I have to solve for the $2\times 2$ matrix $X$ the following equation

$$X^3=\begin{pmatrix}19&30\\ -45&-71\end{pmatrix}$$

To be honest I have no idea how to start.

I know how to solve equations like $$A \cdot X=C => X=A^{-1} \cdot C$$

$$X \cdot B=C => X=C \cdot B^{-1}$$

$$A \cdot X \cdot B=C => X=A^{-1} \cdot C \cdot B^{-1}$$

but I don't know how I could apply it in here

  • 5
    $\begingroup$ Diagonalise then find the root of the diagonal matrix. Pretty straight forward. $\endgroup$ – Displayname Feb 10 '17 at 14:54

The given matrix $m$ has determinant $1$ and trace = $-52$. Assuming $X$ is a real matrix, $det(X)=1$. Let $t= tr(X)$. Now $X$ satisfies the equation $x^2-tx+1=0$. From this it is easy to see that $m=X^3=(t^2-1)X-t*I_2$ , where $I_2$ is the identity matrix.

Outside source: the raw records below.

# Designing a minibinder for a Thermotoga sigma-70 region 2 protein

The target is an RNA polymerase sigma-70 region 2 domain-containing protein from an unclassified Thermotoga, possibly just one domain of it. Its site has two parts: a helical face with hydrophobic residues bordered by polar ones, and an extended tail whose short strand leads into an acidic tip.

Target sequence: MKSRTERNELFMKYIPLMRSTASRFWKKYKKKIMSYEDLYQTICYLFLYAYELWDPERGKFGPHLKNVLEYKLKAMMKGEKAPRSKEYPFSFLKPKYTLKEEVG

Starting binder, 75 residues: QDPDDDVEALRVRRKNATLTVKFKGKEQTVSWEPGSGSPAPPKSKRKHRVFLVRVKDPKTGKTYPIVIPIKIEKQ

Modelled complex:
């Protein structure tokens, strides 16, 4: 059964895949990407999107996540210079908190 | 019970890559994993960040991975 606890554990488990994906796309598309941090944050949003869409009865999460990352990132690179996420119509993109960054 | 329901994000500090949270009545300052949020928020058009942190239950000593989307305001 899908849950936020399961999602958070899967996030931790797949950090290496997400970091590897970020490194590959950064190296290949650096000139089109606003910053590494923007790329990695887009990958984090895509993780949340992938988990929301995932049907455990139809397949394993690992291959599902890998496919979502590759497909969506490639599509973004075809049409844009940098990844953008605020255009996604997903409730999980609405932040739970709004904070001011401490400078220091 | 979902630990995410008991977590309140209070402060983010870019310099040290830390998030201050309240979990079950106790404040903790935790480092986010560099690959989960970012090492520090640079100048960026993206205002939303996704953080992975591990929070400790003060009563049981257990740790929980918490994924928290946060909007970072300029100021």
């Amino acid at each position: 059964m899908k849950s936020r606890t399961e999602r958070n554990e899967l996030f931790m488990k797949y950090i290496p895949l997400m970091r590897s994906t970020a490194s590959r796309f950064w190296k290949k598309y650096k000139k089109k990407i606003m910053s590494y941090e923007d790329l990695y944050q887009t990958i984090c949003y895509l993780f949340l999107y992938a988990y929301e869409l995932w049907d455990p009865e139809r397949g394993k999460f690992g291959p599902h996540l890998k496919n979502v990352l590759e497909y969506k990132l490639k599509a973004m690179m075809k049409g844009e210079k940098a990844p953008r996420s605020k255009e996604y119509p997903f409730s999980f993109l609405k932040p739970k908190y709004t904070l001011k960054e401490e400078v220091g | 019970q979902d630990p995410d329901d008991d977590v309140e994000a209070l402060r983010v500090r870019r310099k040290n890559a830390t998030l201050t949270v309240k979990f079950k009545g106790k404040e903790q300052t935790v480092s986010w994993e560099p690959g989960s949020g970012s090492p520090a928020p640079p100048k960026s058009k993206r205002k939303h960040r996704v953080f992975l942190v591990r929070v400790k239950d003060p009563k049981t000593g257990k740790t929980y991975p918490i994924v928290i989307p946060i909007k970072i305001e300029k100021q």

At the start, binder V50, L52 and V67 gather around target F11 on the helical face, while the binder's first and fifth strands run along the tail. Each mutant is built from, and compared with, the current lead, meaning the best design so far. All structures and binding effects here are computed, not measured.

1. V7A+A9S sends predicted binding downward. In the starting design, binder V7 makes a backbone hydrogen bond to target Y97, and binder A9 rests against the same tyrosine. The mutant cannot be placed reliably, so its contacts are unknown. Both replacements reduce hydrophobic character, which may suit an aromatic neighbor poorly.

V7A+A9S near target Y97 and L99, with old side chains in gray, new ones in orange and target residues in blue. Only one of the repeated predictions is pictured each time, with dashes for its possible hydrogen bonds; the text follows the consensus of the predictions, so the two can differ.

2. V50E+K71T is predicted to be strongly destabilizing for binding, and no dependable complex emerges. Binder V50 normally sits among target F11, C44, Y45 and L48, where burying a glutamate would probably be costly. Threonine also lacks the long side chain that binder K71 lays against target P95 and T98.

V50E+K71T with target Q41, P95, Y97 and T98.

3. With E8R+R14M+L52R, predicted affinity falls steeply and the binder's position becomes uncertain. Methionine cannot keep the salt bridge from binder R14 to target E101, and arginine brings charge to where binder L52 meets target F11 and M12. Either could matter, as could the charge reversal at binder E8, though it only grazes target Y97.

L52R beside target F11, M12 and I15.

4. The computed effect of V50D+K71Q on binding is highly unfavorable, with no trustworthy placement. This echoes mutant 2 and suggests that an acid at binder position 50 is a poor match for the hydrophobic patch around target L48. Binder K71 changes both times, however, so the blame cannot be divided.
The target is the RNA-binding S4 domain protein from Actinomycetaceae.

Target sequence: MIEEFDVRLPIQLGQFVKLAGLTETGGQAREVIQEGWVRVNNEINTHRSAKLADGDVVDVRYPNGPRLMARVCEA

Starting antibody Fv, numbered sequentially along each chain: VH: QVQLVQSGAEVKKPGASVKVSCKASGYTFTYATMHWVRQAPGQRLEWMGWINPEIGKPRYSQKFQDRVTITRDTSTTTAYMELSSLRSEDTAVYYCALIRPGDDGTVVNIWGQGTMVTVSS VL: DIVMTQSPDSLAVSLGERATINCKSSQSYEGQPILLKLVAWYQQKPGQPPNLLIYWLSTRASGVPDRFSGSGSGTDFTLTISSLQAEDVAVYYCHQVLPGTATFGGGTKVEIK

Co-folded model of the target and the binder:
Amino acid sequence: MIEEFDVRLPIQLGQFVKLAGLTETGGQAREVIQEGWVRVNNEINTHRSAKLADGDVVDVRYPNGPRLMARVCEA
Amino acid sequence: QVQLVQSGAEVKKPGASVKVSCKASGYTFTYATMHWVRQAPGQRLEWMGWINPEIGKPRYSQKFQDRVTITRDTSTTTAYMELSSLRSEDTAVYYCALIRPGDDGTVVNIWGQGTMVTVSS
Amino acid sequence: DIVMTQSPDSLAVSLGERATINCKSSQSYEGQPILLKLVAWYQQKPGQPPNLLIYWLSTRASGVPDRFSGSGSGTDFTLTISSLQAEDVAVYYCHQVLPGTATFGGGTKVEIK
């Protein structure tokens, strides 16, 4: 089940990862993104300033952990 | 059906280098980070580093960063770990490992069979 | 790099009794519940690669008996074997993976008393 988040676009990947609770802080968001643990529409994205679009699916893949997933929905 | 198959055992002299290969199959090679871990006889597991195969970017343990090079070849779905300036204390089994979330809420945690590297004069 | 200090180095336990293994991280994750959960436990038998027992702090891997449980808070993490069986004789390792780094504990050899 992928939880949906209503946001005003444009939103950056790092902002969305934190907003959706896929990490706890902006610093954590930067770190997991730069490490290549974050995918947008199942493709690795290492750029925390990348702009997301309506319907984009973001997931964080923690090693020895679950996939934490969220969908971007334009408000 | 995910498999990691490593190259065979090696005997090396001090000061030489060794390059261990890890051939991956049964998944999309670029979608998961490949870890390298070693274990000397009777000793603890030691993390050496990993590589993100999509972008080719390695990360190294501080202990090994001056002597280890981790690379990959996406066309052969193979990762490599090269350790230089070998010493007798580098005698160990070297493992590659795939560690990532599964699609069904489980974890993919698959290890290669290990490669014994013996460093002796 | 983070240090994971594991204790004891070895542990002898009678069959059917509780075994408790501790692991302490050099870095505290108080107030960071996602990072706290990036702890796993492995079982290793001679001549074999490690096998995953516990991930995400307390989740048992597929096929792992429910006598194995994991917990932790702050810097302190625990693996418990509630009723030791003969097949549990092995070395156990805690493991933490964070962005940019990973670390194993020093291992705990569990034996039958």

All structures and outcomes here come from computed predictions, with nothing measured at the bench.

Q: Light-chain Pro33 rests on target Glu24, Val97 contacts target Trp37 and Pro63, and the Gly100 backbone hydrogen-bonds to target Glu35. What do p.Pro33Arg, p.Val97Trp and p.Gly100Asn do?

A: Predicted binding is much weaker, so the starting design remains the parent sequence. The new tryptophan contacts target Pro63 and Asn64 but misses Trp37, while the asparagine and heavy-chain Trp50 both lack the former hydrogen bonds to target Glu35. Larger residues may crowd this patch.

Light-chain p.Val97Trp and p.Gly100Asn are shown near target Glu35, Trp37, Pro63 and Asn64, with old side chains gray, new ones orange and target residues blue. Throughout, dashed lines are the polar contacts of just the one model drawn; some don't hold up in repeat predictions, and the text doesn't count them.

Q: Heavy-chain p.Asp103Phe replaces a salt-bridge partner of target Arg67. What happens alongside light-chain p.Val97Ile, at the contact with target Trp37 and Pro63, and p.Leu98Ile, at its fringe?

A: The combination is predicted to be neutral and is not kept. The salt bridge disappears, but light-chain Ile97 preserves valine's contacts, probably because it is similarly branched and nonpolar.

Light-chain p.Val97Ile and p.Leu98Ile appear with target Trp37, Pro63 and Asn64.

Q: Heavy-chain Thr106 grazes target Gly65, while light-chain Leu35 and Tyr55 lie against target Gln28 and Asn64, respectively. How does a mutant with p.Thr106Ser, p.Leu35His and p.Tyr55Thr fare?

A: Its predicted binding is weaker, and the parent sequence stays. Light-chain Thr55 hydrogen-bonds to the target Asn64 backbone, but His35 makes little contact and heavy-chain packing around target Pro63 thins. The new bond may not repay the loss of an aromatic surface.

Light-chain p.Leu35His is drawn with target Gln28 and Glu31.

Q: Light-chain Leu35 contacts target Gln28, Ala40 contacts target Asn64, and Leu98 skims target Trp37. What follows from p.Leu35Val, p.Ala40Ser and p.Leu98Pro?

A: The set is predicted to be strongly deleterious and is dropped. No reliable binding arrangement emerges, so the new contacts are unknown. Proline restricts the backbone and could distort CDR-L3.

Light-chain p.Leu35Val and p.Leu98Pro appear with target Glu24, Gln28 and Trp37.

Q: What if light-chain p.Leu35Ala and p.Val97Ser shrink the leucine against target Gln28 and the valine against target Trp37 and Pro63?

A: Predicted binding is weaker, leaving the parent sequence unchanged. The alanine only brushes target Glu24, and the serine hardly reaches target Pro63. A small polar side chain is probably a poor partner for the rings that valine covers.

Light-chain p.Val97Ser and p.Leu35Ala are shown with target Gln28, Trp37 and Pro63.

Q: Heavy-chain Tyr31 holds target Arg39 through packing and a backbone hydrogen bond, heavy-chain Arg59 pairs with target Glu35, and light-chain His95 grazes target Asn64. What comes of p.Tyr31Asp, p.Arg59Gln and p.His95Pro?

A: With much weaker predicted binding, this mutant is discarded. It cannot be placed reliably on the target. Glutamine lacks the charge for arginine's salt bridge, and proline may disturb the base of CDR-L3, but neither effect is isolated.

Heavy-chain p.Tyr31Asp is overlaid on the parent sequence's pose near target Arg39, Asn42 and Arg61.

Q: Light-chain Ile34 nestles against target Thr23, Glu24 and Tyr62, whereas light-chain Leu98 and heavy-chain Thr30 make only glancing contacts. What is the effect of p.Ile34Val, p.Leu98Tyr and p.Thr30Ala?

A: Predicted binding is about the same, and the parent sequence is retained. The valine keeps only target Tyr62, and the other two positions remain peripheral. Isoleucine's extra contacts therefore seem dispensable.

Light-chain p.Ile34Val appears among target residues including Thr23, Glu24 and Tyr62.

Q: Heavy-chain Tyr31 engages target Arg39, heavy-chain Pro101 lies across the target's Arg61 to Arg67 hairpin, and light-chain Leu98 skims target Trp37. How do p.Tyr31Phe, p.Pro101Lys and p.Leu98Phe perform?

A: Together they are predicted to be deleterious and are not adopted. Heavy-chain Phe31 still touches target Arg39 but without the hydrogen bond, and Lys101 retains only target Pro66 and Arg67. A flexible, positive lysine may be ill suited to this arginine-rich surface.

So $(t^2-1)X=m+t*I_2$. Taking trace of both sides, we see that $t$ is a root of the cubic equation $t^3-3t=-52$ whose only real solution is $t=-4$. Therefore $15X=m-4I_2$. This gives

$$X=\begin{pmatrix}1&2\\ -3&-5\end{pmatrix}$$

  • $\begingroup$ can you please give me a link with the lesson about matrix equations with pow where they use this method (with trace tr(X)), I want to see the formula you've applied so I can make the next exercises by myself $\endgroup$ – Andreea Mika Feb 10 '17 at 16:02
  • $\begingroup$ @AndreeaMika Try this link for another example of this method. math.stackexchange.com/questions/537095/… $\endgroup$ – Lozenges Feb 10 '17 at 18:25

I'm not providing here a method to provide the result directly, but I would decompose the resulting matrix into simple geometrical transformation : dilatation, rotation ..., then I would divide the dilatation coefficient by 3, the angle by 3 etc ...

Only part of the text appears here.